#### ACTIVITY:
Could the entries below be transcribed word for word, with the pictures omitted?

Start of THE INPUT

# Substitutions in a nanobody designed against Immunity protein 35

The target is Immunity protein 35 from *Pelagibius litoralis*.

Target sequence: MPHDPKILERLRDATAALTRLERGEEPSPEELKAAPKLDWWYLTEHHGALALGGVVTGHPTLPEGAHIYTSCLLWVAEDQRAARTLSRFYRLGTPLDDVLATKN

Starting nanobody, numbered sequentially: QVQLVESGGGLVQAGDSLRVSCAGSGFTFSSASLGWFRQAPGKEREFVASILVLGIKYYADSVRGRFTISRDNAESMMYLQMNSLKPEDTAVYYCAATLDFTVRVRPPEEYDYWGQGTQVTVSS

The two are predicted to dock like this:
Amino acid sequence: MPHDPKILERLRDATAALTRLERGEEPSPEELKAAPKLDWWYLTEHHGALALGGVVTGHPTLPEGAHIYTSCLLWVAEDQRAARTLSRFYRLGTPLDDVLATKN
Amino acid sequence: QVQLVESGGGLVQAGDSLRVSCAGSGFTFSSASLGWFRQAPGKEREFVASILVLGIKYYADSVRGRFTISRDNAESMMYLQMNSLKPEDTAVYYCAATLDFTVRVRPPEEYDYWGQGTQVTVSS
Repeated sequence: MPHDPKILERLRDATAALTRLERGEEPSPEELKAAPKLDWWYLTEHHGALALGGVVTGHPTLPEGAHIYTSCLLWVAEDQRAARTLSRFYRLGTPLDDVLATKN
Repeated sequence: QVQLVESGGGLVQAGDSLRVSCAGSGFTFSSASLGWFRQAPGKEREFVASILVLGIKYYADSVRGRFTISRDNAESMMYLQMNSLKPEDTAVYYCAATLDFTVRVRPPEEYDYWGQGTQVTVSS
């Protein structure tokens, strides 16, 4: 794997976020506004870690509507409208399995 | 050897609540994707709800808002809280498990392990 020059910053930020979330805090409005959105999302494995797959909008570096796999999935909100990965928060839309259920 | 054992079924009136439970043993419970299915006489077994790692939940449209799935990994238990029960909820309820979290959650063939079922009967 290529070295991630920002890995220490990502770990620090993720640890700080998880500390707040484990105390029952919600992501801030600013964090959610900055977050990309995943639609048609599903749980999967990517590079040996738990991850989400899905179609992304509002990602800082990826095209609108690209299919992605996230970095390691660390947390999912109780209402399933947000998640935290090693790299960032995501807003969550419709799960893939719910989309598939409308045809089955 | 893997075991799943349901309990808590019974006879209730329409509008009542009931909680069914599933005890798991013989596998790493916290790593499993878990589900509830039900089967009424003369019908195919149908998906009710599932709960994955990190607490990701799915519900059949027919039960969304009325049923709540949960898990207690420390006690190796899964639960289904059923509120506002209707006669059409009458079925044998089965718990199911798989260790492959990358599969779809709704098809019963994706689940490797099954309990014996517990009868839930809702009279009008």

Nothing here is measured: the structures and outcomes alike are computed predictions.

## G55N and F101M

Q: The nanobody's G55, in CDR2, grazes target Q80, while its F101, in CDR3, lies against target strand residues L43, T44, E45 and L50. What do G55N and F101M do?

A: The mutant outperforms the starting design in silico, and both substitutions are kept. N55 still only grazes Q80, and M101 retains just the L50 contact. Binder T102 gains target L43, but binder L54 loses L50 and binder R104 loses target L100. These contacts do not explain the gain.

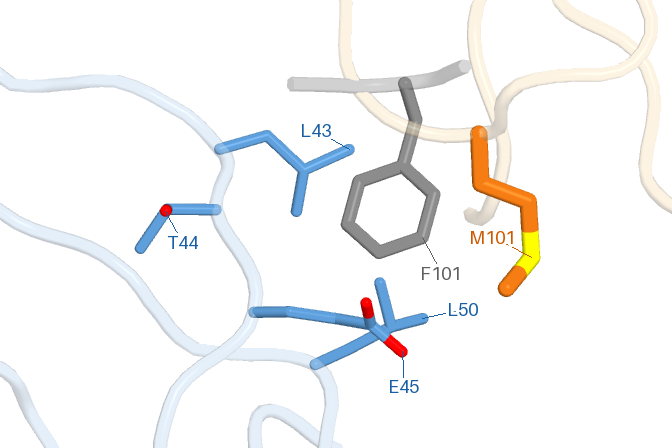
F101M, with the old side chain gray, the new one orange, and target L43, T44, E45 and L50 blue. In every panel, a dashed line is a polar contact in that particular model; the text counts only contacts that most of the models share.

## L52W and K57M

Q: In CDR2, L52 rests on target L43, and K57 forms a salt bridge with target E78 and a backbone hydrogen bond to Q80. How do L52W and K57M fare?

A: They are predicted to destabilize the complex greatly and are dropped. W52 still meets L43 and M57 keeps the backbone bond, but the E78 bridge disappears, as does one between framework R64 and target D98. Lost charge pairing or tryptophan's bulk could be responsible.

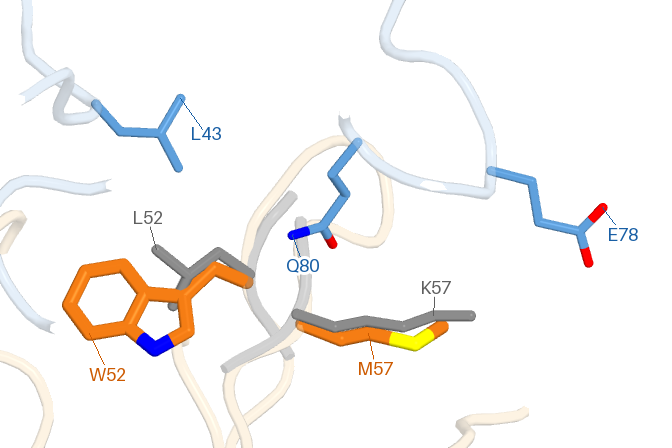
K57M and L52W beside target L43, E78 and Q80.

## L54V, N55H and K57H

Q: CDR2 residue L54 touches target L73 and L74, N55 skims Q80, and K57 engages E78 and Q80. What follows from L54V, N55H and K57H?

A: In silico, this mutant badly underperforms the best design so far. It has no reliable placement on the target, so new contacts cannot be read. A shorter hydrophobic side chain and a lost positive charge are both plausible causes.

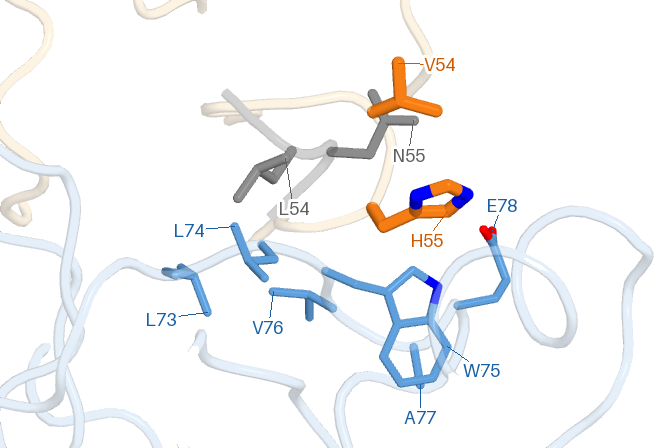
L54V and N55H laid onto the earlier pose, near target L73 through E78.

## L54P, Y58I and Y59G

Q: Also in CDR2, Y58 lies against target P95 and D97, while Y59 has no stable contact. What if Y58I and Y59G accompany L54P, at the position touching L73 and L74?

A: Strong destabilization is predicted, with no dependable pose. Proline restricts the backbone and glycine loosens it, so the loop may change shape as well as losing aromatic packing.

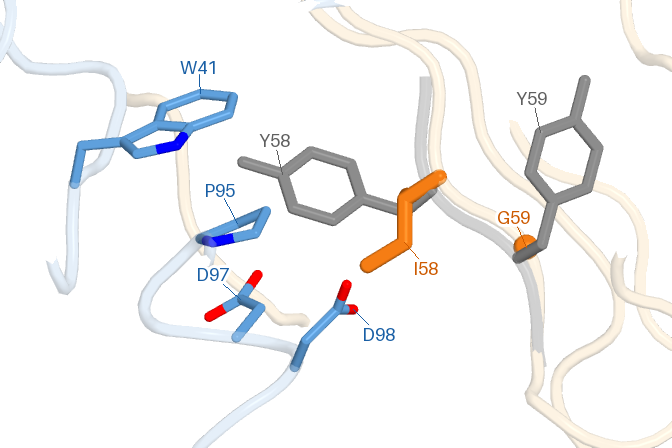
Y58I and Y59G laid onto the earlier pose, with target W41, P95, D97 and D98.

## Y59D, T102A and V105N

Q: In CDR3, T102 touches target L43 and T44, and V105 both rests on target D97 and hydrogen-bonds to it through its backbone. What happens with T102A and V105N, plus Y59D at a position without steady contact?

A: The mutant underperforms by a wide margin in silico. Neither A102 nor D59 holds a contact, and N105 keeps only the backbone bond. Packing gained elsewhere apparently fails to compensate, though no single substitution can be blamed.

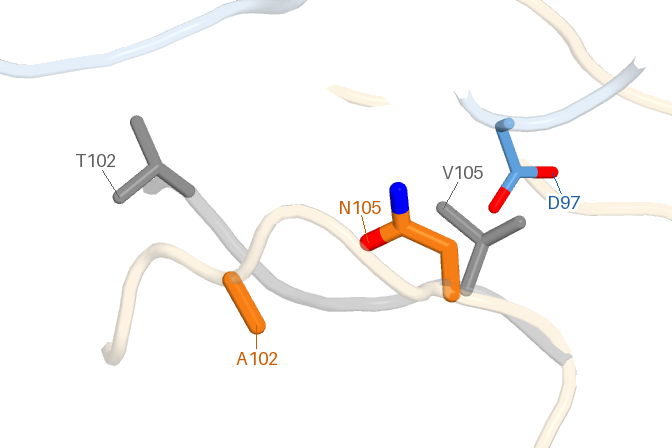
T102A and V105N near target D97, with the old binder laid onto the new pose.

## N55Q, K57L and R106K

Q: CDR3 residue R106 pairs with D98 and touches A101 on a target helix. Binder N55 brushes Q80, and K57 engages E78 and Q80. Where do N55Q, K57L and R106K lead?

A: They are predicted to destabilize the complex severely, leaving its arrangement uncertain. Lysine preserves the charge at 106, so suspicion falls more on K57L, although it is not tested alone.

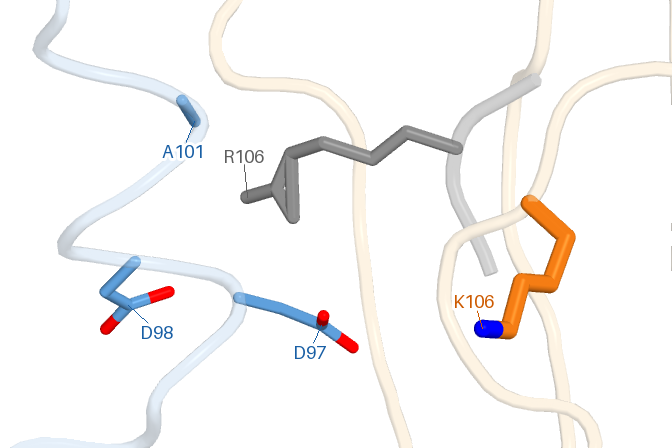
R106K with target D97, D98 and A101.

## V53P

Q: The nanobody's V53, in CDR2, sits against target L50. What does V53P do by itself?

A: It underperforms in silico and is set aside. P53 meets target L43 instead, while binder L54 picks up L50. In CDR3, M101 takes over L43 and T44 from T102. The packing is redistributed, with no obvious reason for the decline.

End of THE INPUT

#### FINISHED EXERCISE:
# Substitutions in a nanobody designed against Immunity protein 35

The target is Immunity protein 35 from *Pelagibius litoralis*.

Target sequence: MPHDPKILERLRDATAALTRLERGEEPSPEELKAAPKLDWWYLTEHHGALALGGVVTGHPTLPEGAHIYTSCLLWVAEDQRAARTLSRFYRLGTPLDDVLATKN

Starting nanobody, numbered sequentially: QVQLVESGGGLVQAGDSLRVSCAGSGFTFSSASLGWFRQAPGKEREFVASILVLGIKYYADSVRGRFTISRDNAESMMYLQMNSLKPEDTAVYYCAATLDFTVRVRPPEEYDYWGQGTQVTVSS

The two are predicted to dock like this:
Amino acid sequence: MPHDPKILERLRDATAALTRLERGEEPSPEELKAAPKLDWWYLTEHHGALALGGVVTGHPTLPEGAHIYTSCLLWVAEDQRAARTLSRFYRLGTPLDDVLATKN
Amino acid sequence: QVQLVESGGGLVQAGDSLRVSCAGSGFTFSSASLGWFRQAPGKEREFVASILVLGIKYYADSVRGRFTISRDNAESMMYLQMNSLKPEDTAVYYCAATLDFTVRVRPPEEYDYWGQGTQVTVSS
Repeated sequence: MPHDPKILERLRDATAALTRLERGEEPSPEELKAAPKLDWWYLTEHHGALALGGVVTGHPTLPEGAHIYTSCLLWVAEDQRAARTLSRFYRLGTPLDDVLATKN
Repeated sequence: QVQLVESGGGLVQAGDSLRVSCAGSGFTFSSASLGWFRQAPGKEREFVASILVLGIKYYADSVRGRFTISRDNAESMMYLQMNSLKPEDTAVYYCAATLDFTVRVRPPEEYDYWGQGTQVTVSS
């Protein structure tokens, strides 16, 4: 794997976020506004870690509507409208399995 | 050897609540994707709800808002809280498990392990 020059910053930020979330805090409005959105999302494995797959909008570096796999999935909100990965928060839309259920 | 054992079924009136439970043993419970299915006489077994790692939940449209799935990994238990029960909820309820979290959650063939079922009967 290529070295991630920002890995220490990502770990620090993720640890700080998880500390707040484990105390029952919600992501801030600013964090959610900055977050990309995943639609048609599903749980999967990517590079040996738990991850989400899905179609992304509002990602800082990826095209609108690209299919992605996230970095390691660390947390999912109780209402399933947000998640935290090693790299960032995501807003969550419709799960893939719910989309598939409308045809089955 | 893997075991799943349901309990808590019974006879209730329409509008009542009931909680069914599933005890798991013989596998790493916290790593499993878990589900509830039900089967009424003369019908195919149908998906009710599932709960994955990190607490990701799915519900059949027919039960969304009325049923709540949960898990207690420390006690190796899964639960289904059923509120506002209707006669059409009458079925044998089965718990199911798989260790492959990358599969779809709704098809019963994706689940490797099954309990014996517990009868839930809702009279009008």

Nothing here is measured: the structures and outcomes alike are computed predictions.

## G55N and F101M

Q: The nanobody's G55, in CDR2, grazes target Q80, while its F101, in CDR3, lies against target strand residues L43, T44, E45 and L50. What do G55N and F101M do?

A: The mutant outperforms the starting design in silico, and both substitutions are kept. N55 still only grazes Q80, and M101 retains just the L50 contact. Binder T102 gains target L43, but binder L54 loses L50 and binder R104 loses target L100. These contacts do not explain the gain.

F101M, with the old side chain gray, the new one orange, and target L43, T44, E45 and L50 blue. In every panel, a dashed line is a polar contact in that particular model; the text counts only contacts that most of the models share.

## L52W and K57M

Q: In CDR2, L52 rests on target L43, and K57 forms a salt bridge with target E78 and a backbone hydrogen bond to Q80. How do L52W and K57M fare?

A: They are predicted to destabilize the complex greatly and are dropped. W52 still meets L43 and M57 keeps the backbone bond, but the E78 bridge disappears, as does one between framework R64 and target D98. Lost charge pairing or tryptophan's bulk could be responsible.

K57M and L52W beside target L43, E78 and Q80.

## L54V, N55H and K57H

Q: CDR2 residue L54 touches target L73 and L74, N55 skims Q80, and K57 engages E78 and Q80. What follows from L54V, N55H and K57H?

A: In silico, this mutant badly underperforms the best design so far. It has no reliable placement on the target, so new contacts cannot be read. A shorter hydrophobic side chain and a lost positive charge are both plausible causes.

L54V and N55H laid onto the earlier pose, near target L73 through E78.

## L54P, Y58I and Y59G

Q: Also in CDR2, Y58 lies against target P95 and D97, while Y59 has no stable contact. What if Y58I and Y59G accompany L54P, at the position touching L73 and L74?

A: Strong destabilization is predicted, with no dependable pose. Proline restricts the backbone and glycine loosens it, so the loop may change shape as well as losing aromatic packing.

Y58I and Y59G laid onto the earlier pose, with target W41, P95, D97 and D98.

## Y59D, T102A and V105N

Q: In CDR3, T102 touches target L43 and T44, and V105 both rests on target D97 and hydrogen-bonds to it through its backbone. What happens with T102A and V105N, plus Y59D at a position without steady contact?

A: The mutant underperforms by a wide margin in silico. Neither A102 nor D59 holds a contact, and N105 keeps only the backbone bond. Packing gained elsewhere apparently fails to compensate, though no single substitution can be blamed.

T102A and V105N near target D97, with the old binder laid onto the new pose.

## N55Q, K57L and R106K

Q: CDR3 residue R106 pairs with D98 and touches A101 on a target helix. Binder N55 brushes Q80, and K57 engages E78 and Q80. Where do N55Q, K57L and R106K lead?

A: They are predicted to destabilize the complex severely, leaving its arrangement uncertain. Lysine preserves the charge at 106, so suspicion falls more on K57L, although it is not tested alone.

R106K with target D97, D98 and A101.

## V53P

Q: The nanobody's V53, in CDR2, sits against target L50. What does V53P do by itself?

A: It underperforms in silico and is set aside. P53 meets target L43 instead, while binder L54 picks up L50. In CDR3, M101 takes over L43 and T44 from T102. The packing is redistributed, with no obvious reason for the decline.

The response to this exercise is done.